Collected data
*** Block opens ***
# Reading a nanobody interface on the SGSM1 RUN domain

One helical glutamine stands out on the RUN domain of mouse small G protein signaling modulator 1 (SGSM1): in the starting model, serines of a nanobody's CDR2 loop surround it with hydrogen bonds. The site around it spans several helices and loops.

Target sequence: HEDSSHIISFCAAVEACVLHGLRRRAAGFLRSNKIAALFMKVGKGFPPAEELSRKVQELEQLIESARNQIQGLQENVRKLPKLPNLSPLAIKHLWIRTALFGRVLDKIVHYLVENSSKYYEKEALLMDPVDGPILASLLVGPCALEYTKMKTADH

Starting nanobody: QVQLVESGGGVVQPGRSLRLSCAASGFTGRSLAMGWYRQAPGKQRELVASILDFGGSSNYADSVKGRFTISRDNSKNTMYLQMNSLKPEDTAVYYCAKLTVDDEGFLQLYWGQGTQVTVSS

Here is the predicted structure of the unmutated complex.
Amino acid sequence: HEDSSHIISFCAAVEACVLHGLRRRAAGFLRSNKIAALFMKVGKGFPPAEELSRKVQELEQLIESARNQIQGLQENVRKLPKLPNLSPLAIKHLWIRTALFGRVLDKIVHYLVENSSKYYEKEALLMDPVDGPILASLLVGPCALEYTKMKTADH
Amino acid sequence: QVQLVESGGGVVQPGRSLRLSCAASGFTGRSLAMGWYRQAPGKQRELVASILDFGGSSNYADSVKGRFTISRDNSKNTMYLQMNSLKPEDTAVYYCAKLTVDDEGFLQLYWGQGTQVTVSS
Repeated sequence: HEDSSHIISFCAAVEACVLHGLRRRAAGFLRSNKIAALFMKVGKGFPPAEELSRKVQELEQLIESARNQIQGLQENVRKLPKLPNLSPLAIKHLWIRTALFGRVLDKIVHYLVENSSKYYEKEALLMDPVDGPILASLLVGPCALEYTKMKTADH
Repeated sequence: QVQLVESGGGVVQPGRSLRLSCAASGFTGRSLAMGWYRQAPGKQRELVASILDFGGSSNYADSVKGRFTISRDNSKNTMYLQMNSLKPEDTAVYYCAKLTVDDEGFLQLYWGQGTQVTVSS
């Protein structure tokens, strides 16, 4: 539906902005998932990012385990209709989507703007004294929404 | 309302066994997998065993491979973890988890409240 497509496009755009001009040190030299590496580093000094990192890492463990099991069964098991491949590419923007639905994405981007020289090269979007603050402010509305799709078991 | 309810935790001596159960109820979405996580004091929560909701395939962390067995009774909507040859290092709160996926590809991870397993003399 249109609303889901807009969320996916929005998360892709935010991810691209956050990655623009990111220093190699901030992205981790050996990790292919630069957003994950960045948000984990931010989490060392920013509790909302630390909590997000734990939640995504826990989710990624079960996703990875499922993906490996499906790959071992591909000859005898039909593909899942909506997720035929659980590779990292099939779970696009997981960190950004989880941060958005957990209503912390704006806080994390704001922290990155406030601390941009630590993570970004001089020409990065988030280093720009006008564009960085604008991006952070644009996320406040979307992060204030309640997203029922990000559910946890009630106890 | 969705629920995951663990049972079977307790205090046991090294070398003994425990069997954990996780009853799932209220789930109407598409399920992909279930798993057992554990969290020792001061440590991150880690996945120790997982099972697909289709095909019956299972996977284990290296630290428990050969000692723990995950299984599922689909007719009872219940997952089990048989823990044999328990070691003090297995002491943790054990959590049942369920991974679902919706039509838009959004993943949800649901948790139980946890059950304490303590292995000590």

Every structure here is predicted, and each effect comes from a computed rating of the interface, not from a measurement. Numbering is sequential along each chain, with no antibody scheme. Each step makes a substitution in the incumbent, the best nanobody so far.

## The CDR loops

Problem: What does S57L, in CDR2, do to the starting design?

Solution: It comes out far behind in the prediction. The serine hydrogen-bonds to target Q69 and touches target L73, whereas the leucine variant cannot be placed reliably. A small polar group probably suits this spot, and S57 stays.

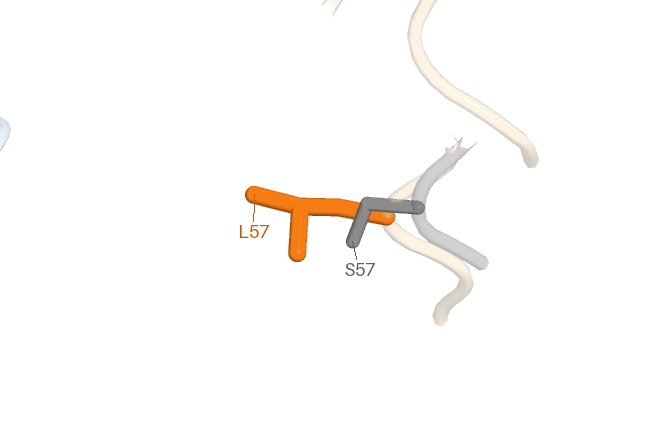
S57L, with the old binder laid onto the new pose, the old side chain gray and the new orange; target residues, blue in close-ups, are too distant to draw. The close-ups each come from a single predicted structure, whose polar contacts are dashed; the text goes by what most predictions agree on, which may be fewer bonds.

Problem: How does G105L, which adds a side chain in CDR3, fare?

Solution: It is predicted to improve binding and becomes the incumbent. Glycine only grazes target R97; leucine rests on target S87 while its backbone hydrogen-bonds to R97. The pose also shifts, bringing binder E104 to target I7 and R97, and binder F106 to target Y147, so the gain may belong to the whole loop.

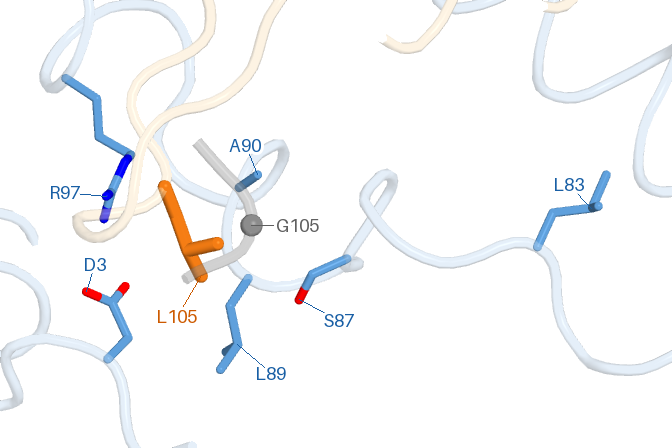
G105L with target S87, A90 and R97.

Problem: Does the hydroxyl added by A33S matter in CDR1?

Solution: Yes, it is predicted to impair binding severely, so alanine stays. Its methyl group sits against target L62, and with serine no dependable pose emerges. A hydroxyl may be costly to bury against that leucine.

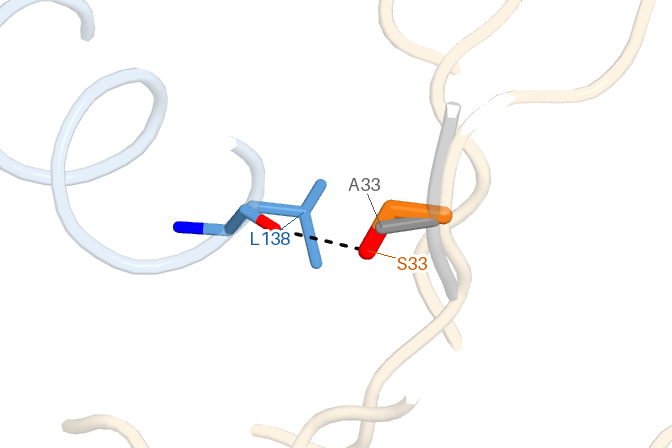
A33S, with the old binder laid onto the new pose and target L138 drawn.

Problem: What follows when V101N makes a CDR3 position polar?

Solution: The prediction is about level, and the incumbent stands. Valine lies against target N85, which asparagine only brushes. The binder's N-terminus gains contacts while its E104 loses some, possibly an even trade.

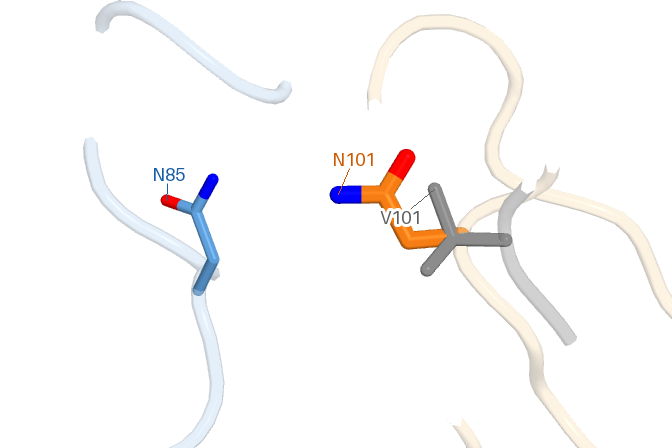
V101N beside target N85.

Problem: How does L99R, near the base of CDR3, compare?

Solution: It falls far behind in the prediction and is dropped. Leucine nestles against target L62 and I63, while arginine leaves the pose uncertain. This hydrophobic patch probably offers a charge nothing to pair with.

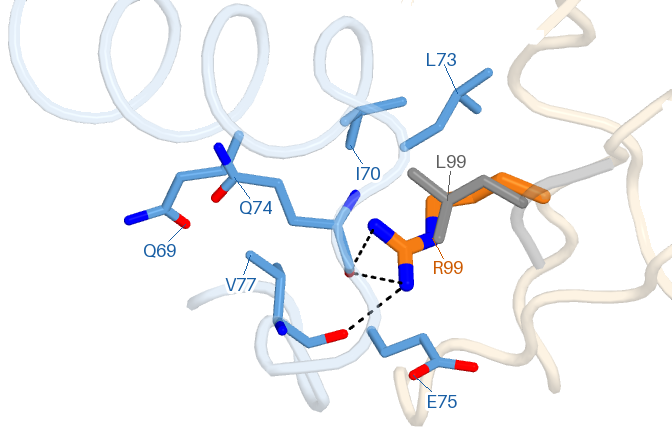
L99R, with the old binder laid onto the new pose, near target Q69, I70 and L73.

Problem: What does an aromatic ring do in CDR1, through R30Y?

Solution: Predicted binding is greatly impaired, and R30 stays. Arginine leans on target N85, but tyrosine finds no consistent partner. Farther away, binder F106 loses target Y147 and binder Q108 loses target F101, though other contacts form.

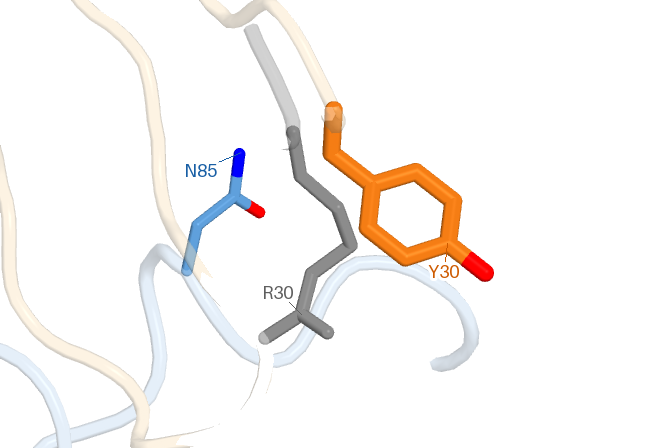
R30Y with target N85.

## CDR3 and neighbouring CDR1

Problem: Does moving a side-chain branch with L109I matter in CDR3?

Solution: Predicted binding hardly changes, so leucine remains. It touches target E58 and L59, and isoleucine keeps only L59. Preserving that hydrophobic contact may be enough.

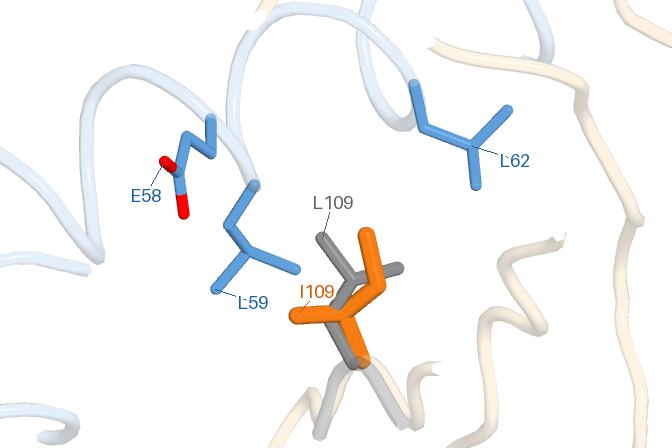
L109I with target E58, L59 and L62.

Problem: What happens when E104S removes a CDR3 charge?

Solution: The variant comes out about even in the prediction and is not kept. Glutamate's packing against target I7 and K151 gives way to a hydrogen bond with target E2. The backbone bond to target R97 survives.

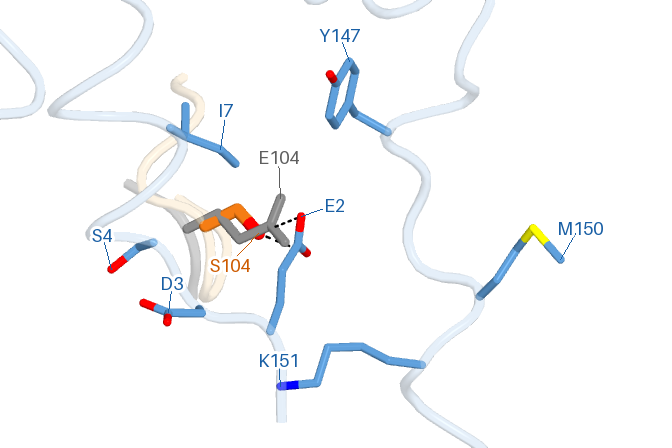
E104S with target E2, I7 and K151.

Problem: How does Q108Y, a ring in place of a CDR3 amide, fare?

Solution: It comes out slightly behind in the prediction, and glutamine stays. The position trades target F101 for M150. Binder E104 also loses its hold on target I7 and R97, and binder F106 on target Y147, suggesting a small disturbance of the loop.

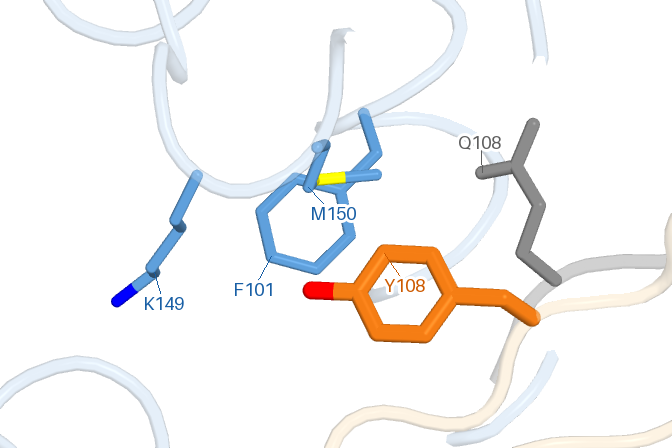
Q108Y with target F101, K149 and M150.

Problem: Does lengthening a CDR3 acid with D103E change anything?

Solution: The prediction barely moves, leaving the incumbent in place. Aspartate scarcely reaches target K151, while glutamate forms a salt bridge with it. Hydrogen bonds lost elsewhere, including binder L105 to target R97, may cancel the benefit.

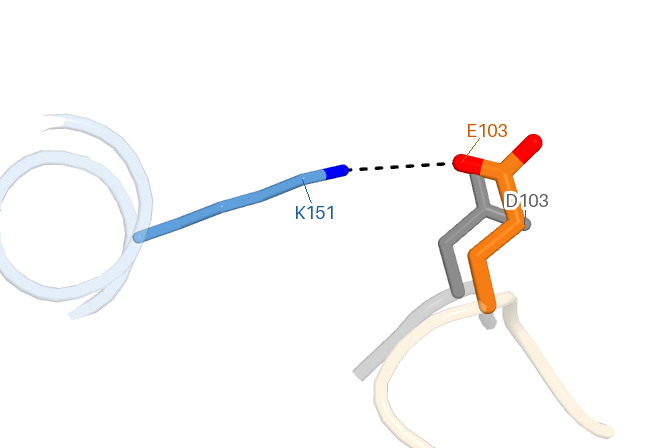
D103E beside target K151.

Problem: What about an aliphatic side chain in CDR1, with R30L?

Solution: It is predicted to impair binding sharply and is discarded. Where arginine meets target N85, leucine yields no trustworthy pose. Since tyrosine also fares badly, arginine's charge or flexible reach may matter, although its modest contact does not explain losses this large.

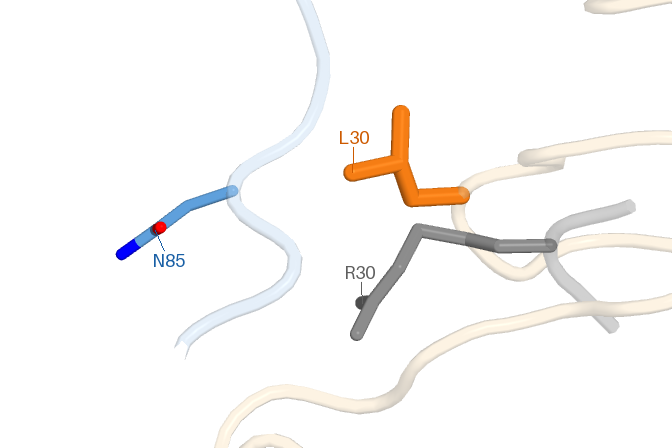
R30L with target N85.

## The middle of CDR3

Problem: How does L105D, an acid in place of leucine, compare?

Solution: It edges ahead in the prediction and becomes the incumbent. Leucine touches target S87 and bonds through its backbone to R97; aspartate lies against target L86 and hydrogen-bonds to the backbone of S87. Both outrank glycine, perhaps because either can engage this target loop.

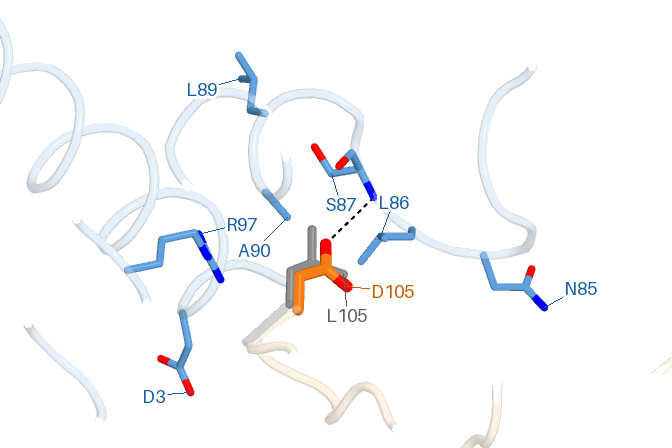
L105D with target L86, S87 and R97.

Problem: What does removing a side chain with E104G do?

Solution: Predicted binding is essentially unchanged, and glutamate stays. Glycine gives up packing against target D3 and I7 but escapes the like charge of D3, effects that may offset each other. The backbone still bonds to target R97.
*** Block closes ***
Copy each line containing the word "contacts" from the data.

Your response →
S57L, with the old binder laid onto the new pose, the old side chain gray and the new orange; target residues, blue in close-ups, are too distant to draw. The close-ups each come from a single predicted structure, whose polar contacts are dashed; the text goes by what most predictions agree on, which may be fewer bonds.
Solution: The prediction is about level, and the incumbent stands. Valine lies against target N85, which asparagine only brushes. The binder's N-terminus gains contacts while its E104 loses some, possibly an even trade.
Solution: Predicted binding is greatly impaired, and R30 stays. Arginine leans on target N85, but tyrosine finds no consistent partner. Farther away, binder F106 loses target Y147 and binder Q108 loses target F101, though other contacts form.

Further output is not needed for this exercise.